Only the lines below, from the one with "Step 10. Changing" through the one with "Binder aspartate 43 to lysine, with", are to be written out, exactly.

▶ [Source data]:
╭──

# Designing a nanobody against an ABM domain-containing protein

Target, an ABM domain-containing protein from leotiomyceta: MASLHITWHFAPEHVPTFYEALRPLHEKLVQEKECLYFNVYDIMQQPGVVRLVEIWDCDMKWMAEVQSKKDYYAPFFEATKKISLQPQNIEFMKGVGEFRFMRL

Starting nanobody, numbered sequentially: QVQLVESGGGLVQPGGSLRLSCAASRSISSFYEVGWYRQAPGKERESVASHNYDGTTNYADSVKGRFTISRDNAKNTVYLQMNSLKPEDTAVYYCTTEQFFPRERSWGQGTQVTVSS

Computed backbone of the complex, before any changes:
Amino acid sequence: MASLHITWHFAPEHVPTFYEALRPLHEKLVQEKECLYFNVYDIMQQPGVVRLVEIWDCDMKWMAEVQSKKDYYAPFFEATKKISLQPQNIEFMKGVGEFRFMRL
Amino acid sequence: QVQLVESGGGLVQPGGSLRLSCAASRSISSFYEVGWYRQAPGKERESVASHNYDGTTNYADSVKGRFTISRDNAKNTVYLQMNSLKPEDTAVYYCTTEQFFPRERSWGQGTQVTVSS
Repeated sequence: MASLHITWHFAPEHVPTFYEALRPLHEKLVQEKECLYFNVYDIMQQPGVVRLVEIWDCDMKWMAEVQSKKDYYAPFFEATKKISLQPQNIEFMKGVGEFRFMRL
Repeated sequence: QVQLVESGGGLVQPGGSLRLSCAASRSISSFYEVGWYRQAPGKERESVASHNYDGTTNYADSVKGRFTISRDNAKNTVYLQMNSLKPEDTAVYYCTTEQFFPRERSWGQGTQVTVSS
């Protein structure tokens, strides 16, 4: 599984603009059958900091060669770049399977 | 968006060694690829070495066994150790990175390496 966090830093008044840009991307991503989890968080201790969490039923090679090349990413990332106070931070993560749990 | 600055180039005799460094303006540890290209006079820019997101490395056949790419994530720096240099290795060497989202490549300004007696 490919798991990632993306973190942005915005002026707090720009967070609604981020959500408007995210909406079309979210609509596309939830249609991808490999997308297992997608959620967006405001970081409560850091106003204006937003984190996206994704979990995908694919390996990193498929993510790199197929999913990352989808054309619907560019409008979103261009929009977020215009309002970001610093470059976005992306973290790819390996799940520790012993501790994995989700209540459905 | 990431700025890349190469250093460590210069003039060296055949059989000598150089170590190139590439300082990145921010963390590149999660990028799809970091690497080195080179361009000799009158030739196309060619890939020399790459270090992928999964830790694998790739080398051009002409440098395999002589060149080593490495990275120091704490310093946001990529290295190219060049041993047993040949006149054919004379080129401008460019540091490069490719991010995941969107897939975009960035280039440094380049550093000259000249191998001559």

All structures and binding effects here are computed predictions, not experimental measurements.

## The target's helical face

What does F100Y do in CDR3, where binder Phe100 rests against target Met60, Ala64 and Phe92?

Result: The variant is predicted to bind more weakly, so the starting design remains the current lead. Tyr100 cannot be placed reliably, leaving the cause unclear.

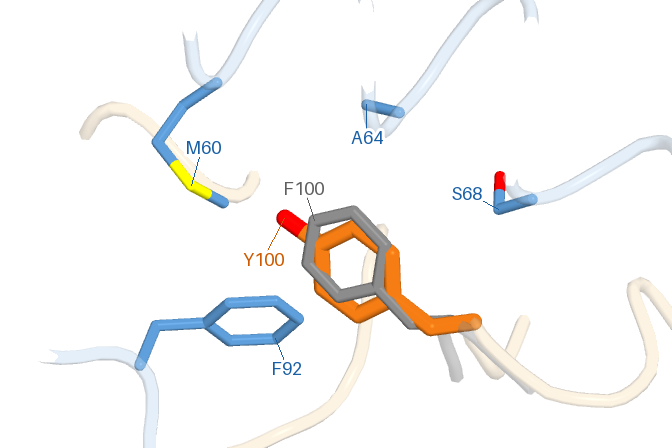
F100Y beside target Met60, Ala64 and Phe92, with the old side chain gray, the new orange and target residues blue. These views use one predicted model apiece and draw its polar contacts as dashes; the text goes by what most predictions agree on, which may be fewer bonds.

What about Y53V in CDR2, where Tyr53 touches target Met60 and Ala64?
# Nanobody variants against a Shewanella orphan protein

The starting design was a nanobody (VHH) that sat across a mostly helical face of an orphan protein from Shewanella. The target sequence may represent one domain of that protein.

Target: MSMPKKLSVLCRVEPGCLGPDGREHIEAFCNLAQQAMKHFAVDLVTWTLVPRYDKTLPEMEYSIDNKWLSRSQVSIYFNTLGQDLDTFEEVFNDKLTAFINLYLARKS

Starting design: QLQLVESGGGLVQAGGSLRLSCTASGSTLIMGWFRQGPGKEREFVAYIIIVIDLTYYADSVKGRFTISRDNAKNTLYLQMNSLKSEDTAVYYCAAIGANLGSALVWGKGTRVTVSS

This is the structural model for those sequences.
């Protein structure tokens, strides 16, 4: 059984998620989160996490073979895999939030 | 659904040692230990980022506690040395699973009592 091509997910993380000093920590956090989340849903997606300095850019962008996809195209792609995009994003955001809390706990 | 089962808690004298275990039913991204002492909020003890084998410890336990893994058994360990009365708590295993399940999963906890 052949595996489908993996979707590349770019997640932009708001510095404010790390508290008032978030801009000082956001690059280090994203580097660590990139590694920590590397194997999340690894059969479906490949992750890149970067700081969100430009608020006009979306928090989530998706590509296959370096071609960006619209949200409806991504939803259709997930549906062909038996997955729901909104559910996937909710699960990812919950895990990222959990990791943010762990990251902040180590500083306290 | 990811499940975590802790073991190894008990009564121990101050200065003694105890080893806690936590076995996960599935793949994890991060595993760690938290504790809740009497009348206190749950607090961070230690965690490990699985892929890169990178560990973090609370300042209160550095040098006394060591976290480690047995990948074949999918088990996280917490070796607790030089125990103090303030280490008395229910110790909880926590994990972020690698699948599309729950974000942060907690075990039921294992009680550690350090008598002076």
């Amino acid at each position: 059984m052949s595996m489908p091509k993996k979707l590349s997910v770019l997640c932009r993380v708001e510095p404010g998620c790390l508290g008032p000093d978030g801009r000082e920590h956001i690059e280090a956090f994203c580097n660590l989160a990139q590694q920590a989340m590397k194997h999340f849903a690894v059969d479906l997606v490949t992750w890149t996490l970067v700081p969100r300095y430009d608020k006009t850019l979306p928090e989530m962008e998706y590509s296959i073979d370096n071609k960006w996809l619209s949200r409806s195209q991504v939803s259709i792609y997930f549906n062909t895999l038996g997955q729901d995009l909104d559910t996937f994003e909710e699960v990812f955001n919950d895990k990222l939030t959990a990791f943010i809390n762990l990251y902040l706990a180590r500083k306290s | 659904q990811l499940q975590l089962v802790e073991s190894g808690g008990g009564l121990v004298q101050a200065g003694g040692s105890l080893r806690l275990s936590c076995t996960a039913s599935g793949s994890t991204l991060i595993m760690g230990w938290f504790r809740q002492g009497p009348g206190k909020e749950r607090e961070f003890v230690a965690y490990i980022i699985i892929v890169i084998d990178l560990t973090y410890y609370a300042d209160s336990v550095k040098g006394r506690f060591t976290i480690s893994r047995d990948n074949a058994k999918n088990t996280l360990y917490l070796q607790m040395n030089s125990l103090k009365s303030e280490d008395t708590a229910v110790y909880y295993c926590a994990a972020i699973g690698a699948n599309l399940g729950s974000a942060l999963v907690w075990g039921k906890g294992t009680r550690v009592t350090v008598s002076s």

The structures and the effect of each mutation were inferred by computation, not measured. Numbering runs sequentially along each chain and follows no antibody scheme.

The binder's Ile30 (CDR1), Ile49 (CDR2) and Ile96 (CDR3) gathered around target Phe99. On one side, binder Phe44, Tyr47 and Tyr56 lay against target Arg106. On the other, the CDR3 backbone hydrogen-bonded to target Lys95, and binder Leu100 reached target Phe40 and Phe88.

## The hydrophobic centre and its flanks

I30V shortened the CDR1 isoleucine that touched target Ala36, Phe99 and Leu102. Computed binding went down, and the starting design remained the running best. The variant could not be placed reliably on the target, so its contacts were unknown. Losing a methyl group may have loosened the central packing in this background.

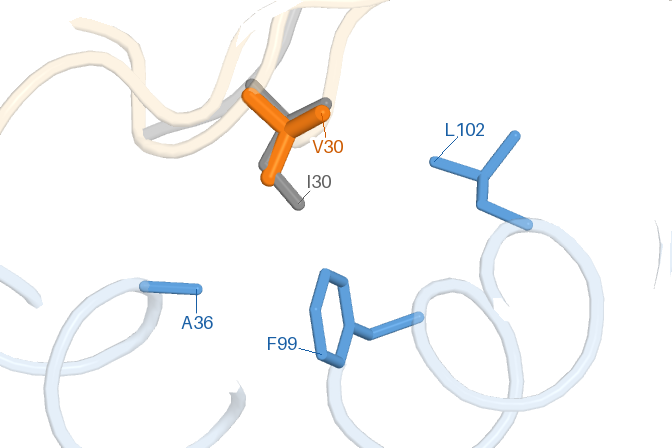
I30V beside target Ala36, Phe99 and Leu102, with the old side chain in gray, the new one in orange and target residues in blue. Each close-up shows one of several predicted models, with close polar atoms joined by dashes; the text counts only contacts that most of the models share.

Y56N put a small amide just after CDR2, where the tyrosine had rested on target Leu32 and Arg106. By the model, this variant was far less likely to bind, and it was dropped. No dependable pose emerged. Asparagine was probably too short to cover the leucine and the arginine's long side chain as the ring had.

╰──
╭──

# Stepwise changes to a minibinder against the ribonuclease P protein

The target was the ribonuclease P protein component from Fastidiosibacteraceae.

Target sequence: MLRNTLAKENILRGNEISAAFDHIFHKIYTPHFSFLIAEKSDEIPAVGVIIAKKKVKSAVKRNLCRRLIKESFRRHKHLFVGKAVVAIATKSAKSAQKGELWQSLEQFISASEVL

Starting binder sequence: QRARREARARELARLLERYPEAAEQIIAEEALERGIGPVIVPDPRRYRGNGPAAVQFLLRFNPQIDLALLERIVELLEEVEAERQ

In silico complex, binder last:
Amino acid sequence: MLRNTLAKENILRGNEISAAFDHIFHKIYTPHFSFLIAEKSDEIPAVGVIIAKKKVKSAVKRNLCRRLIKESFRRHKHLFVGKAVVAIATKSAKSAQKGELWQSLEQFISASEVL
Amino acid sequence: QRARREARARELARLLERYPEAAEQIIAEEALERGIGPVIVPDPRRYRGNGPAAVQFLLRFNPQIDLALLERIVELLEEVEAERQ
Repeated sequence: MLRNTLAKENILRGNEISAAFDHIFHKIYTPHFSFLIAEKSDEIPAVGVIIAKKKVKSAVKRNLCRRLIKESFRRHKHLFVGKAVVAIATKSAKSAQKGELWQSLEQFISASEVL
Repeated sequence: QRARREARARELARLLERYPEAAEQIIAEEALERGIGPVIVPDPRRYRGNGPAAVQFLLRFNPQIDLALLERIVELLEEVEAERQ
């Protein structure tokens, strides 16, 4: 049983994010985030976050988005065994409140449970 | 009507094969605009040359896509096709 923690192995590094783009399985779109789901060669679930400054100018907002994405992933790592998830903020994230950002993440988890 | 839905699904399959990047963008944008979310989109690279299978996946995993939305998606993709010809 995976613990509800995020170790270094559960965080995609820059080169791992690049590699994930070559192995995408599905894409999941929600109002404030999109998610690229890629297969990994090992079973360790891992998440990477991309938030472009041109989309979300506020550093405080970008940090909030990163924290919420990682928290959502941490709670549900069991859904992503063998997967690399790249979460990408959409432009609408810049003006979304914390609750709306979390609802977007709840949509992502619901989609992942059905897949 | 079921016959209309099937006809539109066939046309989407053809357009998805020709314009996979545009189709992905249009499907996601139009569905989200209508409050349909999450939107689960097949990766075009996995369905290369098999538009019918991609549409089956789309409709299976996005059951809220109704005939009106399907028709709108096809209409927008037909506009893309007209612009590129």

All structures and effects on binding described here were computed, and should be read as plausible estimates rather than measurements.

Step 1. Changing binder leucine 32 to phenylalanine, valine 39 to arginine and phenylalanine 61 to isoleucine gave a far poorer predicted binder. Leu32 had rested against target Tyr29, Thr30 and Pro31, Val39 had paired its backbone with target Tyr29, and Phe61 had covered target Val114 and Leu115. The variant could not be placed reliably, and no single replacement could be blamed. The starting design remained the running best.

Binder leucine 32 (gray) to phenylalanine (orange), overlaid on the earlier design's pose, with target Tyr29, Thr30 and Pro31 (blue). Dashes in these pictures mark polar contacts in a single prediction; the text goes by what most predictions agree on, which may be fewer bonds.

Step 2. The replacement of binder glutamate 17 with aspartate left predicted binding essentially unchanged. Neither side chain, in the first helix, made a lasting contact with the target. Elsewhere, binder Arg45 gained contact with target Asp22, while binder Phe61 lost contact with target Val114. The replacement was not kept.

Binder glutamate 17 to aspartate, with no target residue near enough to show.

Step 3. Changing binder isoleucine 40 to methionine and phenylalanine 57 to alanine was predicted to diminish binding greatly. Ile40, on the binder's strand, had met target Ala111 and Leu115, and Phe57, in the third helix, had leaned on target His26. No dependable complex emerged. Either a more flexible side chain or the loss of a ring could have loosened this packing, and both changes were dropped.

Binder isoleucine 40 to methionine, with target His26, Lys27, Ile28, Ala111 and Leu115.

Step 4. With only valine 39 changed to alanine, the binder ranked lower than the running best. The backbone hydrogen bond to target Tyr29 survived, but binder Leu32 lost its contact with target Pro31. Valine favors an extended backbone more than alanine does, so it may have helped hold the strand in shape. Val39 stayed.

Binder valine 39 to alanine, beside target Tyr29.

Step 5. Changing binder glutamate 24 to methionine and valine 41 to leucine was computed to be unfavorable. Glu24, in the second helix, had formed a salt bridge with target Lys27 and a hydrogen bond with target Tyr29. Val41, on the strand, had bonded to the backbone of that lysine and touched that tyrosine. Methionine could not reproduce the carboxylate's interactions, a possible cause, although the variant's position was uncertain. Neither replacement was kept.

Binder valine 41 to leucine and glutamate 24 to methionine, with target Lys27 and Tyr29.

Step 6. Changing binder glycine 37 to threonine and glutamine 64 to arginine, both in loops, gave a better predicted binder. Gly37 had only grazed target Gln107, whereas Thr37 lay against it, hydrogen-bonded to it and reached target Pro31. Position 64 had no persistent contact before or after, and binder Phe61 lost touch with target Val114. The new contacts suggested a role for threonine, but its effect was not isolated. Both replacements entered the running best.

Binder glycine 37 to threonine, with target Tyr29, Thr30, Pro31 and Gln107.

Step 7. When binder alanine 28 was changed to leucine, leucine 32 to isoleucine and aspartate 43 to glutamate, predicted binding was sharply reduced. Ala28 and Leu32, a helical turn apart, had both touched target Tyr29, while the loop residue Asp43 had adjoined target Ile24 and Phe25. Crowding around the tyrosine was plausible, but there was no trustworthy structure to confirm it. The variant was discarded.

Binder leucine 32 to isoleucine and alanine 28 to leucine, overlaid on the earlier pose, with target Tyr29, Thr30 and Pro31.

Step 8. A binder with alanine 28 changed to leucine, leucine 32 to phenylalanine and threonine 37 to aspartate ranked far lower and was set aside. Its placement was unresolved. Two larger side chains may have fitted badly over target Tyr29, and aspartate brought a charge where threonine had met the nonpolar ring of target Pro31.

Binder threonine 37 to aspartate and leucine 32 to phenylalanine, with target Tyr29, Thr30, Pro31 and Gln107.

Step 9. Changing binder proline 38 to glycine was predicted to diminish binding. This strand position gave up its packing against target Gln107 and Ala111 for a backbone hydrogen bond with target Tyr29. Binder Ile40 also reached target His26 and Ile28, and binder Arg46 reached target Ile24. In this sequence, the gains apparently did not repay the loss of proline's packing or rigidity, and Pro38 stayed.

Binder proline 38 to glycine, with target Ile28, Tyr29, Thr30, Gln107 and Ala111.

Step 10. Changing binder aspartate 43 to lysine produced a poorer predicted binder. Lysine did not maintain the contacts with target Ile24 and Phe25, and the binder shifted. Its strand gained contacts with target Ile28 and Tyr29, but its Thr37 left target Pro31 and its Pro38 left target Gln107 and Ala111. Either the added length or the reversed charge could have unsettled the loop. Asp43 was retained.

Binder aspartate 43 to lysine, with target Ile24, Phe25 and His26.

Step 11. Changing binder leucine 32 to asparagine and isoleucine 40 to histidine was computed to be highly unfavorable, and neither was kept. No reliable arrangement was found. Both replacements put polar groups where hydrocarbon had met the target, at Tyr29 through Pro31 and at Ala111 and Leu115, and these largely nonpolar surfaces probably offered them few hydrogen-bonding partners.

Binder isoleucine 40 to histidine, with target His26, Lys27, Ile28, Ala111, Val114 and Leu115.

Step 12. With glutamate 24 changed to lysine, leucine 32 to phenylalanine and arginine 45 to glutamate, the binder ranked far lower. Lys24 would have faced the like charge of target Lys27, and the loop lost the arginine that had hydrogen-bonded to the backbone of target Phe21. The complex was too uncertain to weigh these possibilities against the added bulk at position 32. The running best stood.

╰──

▶ [ANSWER TO THE PROBLEM]:
Step 10. Changing binder aspartate 43 to lysine produced a poorer predicted binder. Lysine did not maintain the contacts with target Ile24 and Phe25, and the binder shifted. Its strand gained contacts with target Ile28 and Tyr29, but its Thr37 left target Pro31 and its Pro38 left target Gln107 and Ala111. Either the added length or the reversed charge could have unsettled the loop. Asp43 was retained.

Binder aspartate 43 to lysine, with target Ile24, Phe25 and His26.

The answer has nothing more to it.